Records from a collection
· · · · · · ·
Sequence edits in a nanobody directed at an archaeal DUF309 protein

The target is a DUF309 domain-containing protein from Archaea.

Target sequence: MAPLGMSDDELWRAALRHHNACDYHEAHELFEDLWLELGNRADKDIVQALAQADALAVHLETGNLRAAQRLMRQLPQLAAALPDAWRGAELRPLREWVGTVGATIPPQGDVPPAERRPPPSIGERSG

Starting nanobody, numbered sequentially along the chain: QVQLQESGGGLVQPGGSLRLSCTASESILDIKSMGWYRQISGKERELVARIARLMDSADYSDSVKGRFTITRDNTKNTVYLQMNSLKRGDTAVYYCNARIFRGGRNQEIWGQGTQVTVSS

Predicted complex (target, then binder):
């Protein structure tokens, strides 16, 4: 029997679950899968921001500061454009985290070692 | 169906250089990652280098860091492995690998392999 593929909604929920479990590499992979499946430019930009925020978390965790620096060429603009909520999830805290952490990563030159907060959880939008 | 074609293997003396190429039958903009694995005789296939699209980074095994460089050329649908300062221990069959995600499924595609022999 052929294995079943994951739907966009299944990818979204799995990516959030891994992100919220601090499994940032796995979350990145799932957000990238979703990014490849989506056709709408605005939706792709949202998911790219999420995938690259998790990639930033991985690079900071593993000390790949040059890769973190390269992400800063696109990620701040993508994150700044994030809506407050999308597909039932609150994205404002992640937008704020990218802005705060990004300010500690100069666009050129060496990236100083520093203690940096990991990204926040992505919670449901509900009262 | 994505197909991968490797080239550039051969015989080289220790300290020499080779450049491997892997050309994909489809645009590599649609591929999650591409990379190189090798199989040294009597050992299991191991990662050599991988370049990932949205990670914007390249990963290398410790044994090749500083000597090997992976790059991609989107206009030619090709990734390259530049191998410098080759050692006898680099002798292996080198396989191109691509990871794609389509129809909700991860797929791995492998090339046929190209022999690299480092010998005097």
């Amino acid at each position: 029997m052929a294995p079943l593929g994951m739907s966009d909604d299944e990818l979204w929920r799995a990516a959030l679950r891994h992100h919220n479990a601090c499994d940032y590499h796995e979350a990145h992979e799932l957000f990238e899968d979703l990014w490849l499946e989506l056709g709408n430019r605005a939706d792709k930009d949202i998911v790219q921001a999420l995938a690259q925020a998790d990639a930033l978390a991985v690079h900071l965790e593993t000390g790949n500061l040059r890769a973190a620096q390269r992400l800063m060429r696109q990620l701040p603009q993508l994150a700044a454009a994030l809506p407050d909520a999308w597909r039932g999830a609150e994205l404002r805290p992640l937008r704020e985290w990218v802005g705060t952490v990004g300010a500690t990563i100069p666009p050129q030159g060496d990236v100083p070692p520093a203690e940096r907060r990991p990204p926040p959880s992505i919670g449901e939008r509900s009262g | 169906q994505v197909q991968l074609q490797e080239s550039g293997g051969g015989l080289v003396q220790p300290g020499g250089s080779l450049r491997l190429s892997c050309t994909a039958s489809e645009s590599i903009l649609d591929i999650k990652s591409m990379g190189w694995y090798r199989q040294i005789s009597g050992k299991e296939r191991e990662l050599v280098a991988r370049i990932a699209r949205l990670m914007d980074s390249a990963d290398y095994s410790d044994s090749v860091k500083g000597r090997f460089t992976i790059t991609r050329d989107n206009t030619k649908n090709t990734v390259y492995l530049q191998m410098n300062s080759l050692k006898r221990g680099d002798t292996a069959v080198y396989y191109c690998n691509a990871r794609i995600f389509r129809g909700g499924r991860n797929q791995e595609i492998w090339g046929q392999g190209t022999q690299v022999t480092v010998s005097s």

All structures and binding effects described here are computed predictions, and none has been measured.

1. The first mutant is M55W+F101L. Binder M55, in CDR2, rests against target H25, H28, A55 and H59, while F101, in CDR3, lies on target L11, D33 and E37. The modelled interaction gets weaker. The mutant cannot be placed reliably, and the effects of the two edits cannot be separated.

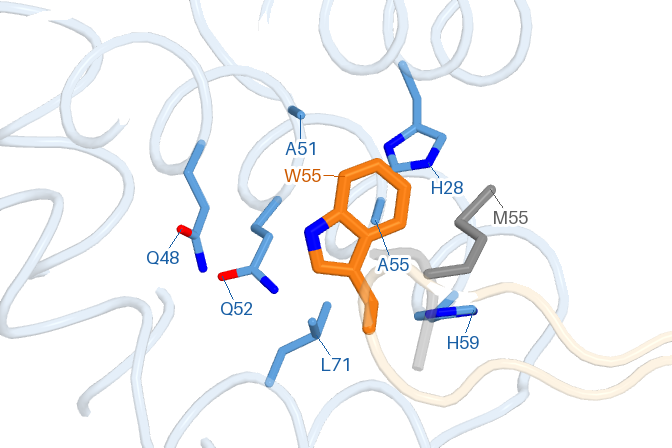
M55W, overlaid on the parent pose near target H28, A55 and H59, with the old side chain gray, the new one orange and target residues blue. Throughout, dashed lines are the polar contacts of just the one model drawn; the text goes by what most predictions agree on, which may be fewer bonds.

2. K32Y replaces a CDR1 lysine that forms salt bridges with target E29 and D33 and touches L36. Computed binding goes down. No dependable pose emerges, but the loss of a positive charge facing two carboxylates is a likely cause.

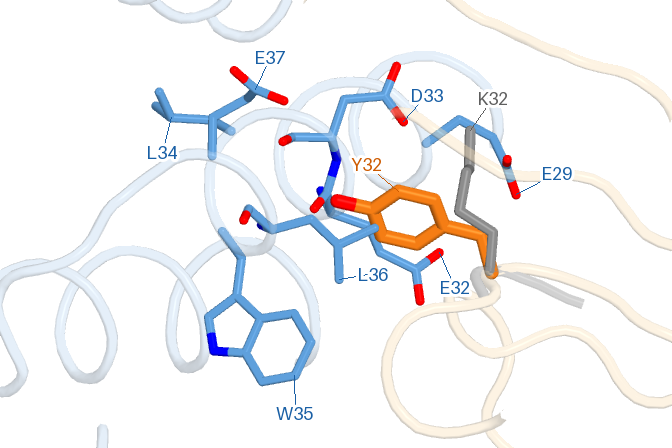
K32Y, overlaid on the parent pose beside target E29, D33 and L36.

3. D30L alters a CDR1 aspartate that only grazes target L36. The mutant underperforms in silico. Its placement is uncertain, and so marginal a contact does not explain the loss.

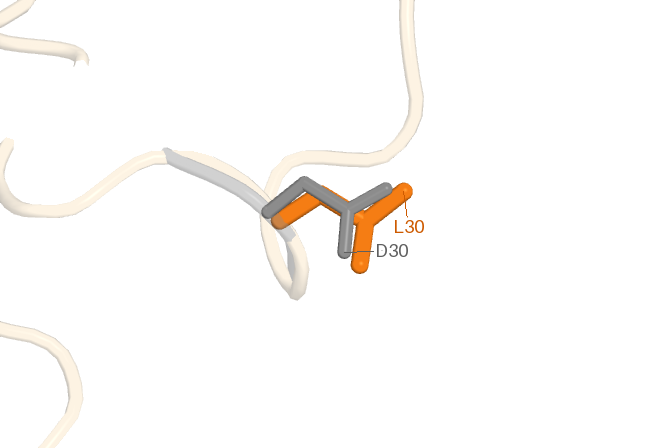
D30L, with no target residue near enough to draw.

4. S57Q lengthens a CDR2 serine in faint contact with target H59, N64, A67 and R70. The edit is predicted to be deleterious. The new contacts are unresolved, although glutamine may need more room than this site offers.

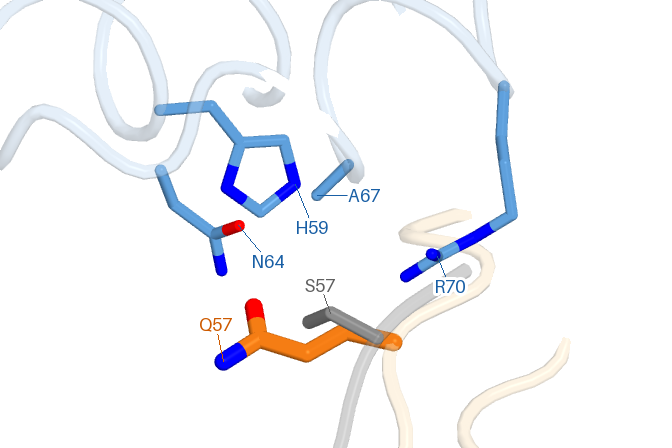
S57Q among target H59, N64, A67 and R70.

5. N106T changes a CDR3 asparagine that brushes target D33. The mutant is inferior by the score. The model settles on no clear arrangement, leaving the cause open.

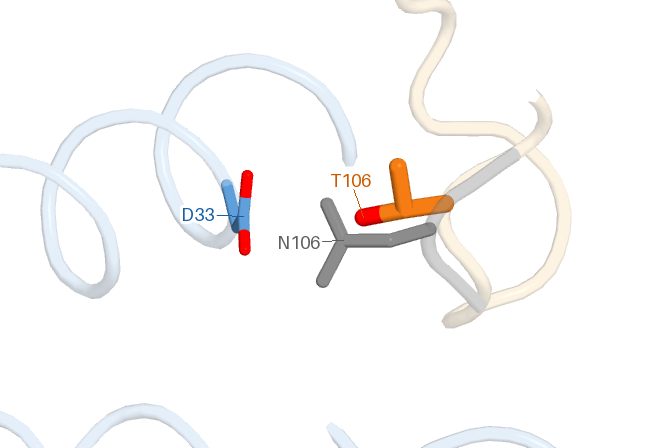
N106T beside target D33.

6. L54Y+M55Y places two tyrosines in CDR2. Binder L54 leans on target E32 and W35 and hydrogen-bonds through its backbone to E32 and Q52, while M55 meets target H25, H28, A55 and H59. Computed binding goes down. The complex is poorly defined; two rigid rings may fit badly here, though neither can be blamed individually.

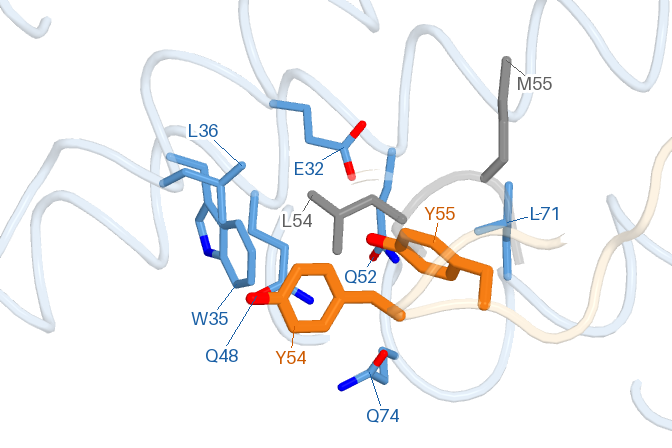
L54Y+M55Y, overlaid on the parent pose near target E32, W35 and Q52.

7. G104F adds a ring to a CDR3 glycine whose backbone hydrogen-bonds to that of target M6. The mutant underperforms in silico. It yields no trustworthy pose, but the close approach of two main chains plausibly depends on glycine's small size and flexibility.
· · · · · · ·
● Aim of the task: An exact reproduction of every record above is required, with no pictures included.

● Completed exercise:
Sequence edits in a nanobody directed at an archaeal DUF309 protein

The target is a DUF309 domain-containing protein from Archaea.

Target sequence: MAPLGMSDDELWRAALRHHNACDYHEAHELFEDLWLELGNRADKDIVQALAQADALAVHLETGNLRAAQRLMRQLPQLAAALPDAWRGAELRPLREWVGTVGATIPPQGDVPPAERRPPPSIGERSG

Starting nanobody, numbered sequentially along the chain: QVQLQESGGGLVQPGGSLRLSCTASESILDIKSMGWYRQISGKERELVARIARLMDSADYSDSVKGRFTITRDNTKNTVYLQMNSLKRGDTAVYYCNARIFRGGRNQEIWGQGTQVTVSS

Predicted complex (target, then binder):
């Protein structure tokens, strides 16, 4: 029997679950899968921001500061454009985290070692 | 169906250089990652280098860091492995690998392999 593929909604929920479990590499992979499946430019930009925020978390965790620096060429603009909520999830805290952490990563030159907060959880939008 | 074609293997003396190429039958903009694995005789296939699209980074095994460089050329649908300062221990069959995600499924595609022999 052929294995079943994951739907966009299944990818979204799995990516959030891994992100919220601090499994940032796995979350990145799932957000990238979703990014490849989506056709709408605005939706792709949202998911790219999420995938690259998790990639930033991985690079900071593993000390790949040059890769973190390269992400800063696109990620701040993508994150700044994030809506407050999308597909039932609150994205404002992640937008704020990218802005705060990004300010500690100069666009050129060496990236100083520093203690940096990991990204926040992505919670449901509900009262 | 994505197909991968490797080239550039051969015989080289220790300290020499080779450049491997892997050309994909489809645009590599649609591929999650591409990379190189090798199989040294009597050992299991191991990662050599991988370049990932949205990670914007390249990963290398410790044994090749500083000597090997992976790059991609989107206009030619090709990734390259530049191998410098080759050692006898680099002798292996080198396989191109691509990871794609389509129809909700991860797929791995492998090339046929190209022999690299480092010998005097």
């Amino acid at each position: 029997m052929a294995p079943l593929g994951m739907s966009d909604d299944e990818l979204w929920r799995a990516a959030l679950r891994h992100h919220n479990a601090c499994d940032y590499h796995e979350a990145h992979e799932l957000f990238e899968d979703l990014w490849l499946e989506l056709g709408n430019r605005a939706d792709k930009d949202i998911v790219q921001a999420l995938a690259q925020a998790d990639a930033l978390a991985v690079h900071l965790e593993t000390g790949n500061l040059r890769a973190a620096q390269r992400l800063m060429r696109q990620l701040p603009q993508l994150a700044a454009a994030l809506p407050d909520a999308w597909r039932g999830a609150e994205l404002r805290p992640l937008r704020e985290w990218v802005g705060t952490v990004g300010a500690t990563i100069p666009p050129q030159g060496d990236v100083p070692p520093a203690e940096r907060r990991p990204p926040p959880s992505i919670g449901e939008r509900s009262g | 169906q994505v197909q991968l074609q490797e080239s550039g293997g051969g015989l080289v003396q220790p300290g020499g250089s080779l450049r491997l190429s892997c050309t994909a039958s489809e645009s590599i903009l649609d591929i999650k990652s591409m990379g190189w694995y090798r199989q040294i005789s009597g050992k299991e296939r191991e990662l050599v280098a991988r370049i990932a699209r949205l990670m914007d980074s390249a990963d290398y095994s410790d044994s090749v860091k500083g000597r090997f460089t992976i790059t991609r050329d989107n206009t030619k649908n090709t990734v390259y492995l530049q191998m410098n300062s080759l050692k006898r221990g680099d002798t292996a069959v080198y396989y191109c690998n691509a990871r794609i995600f389509r129809g909700g499924r991860n797929q791995e595609i492998w090339g046929q392999g190209t022999q690299v022999t480092v010998s005097s």

All structures and binding effects described here are computed predictions, and none has been measured.

1. The first mutant is M55W+F101L. Binder M55, in CDR2, rests against target H25, H28, A55 and H59, while F101, in CDR3, lies on target L11, D33 and E37. The modelled interaction gets weaker. The mutant cannot be placed reliably, and the effects of the two edits cannot be separated.

M55W, overlaid on the parent pose near target H28, A55 and H59, with the old side chain gray, the new one orange and target residues blue. Throughout, dashed lines are the polar contacts of just the one model drawn; the text goes by what most predictions agree on, which may be fewer bonds.

2. K32Y replaces a CDR1 lysine that forms salt bridges with target E29 and D33 and touches L36. Computed binding goes down. No dependable pose emerges, but the loss of a positive charge facing two carboxylates is a likely cause.

K32Y, overlaid on the parent pose beside target E29, D33 and L36.

3. D30L alters a CDR1 aspartate that only grazes target L36. The mutant underperforms in silico. Its placement is uncertain, and so marginal a contact does not explain the loss.

D30L, with no target residue near enough to draw.

4. S57Q lengthens a CDR2 serine in faint contact with target H59, N64, A67 and R70. The edit is predicted to be deleterious. The new contacts are unresolved, although glutamine may need more room than this site offers.

S57Q among target H59, N64, A67 and R70.

5. N106T changes a CDR3 asparagine that brushes target D33. The mutant is inferior by the score. The model settles on no clear arrangement, leaving the cause open.

N106T beside target D33.

6. L54Y+M55Y places two tyrosines in CDR2. Binder L54 leans on target E32 and W35 and hydrogen-bonds through its backbone to E32 and Q52, while M55 meets target H25, H28, A55 and H59. Computed binding goes down. The complex is poorly defined; two rigid rings may fit badly here, though neither can be blamed individually.

L54Y+M55Y, overlaid on the parent pose near target E32, W35 and Q52.

7. G104F adds a ring to a CDR3 glycine whose backbone hydrogen-bonds to that of target M6. The mutant underperforms in silico. It yields no trustworthy pose, but the close approach of two main chains plausibly depends on glycine's small size and flexibility.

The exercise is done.